'''

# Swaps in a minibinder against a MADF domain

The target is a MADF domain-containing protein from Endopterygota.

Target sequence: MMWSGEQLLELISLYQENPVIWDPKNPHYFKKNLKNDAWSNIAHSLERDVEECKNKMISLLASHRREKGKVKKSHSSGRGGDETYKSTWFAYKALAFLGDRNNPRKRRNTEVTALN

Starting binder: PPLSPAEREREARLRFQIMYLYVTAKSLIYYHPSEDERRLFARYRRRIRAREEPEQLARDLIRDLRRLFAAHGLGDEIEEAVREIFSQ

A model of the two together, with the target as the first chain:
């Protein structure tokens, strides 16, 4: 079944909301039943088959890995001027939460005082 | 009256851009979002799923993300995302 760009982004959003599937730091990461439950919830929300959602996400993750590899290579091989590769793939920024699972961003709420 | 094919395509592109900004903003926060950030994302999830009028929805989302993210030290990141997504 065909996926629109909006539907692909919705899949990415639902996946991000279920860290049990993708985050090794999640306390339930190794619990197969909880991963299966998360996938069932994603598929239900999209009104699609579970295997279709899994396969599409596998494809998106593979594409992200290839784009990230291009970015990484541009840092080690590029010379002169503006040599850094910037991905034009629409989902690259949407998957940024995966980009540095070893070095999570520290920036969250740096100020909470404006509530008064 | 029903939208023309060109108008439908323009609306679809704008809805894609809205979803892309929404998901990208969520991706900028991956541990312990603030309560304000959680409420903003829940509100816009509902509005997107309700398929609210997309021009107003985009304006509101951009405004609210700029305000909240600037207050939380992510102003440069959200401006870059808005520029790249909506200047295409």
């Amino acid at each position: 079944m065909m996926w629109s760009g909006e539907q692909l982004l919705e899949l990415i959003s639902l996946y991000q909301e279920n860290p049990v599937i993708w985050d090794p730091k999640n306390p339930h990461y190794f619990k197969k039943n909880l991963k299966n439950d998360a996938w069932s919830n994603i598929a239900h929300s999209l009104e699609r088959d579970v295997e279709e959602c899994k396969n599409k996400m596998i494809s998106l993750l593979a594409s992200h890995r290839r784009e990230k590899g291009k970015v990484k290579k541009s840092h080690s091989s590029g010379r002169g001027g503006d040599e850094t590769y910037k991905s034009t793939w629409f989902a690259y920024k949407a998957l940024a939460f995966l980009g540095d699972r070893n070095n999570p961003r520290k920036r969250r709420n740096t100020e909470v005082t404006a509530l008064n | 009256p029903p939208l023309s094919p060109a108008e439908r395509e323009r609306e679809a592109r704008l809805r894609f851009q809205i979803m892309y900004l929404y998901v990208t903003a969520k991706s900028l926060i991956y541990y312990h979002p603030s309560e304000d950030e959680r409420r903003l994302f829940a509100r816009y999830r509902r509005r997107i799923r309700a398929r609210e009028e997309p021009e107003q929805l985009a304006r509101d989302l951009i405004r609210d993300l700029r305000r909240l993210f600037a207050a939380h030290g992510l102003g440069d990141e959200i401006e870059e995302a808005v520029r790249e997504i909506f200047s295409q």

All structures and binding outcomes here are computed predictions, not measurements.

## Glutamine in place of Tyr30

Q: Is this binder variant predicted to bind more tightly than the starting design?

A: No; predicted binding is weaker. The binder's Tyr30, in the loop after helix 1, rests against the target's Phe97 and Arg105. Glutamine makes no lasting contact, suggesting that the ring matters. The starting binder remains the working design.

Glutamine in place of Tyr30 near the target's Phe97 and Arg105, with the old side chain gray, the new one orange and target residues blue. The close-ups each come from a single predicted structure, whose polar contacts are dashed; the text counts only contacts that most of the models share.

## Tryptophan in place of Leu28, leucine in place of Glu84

'''

_What you need to do:_ The required output is the exact run of lines from the one with "## Glutamine in place of Tyr30" through the final line of the entries.

_Task result:_
## Glutamine in place of Tyr30

Q: Is this binder variant predicted to bind more tightly than the starting design?

A: No; predicted binding is weaker. The binder's Tyr30, in the loop after helix 1, rests against the target's Phe97 and Arg105. Glutamine makes no lasting contact, suggesting that the ring matters. The starting binder remains the working design.

Glutamine in place of Tyr30 near the target's Phe97 and Arg105, with the old side chain gray, the new one orange and target residues blue. The close-ups each come from a single predicted structure, whose polar contacts are dashed; the text counts only contacts that most of the models share.

## Tryptophan in place of Leu28, leucine in place of Glu84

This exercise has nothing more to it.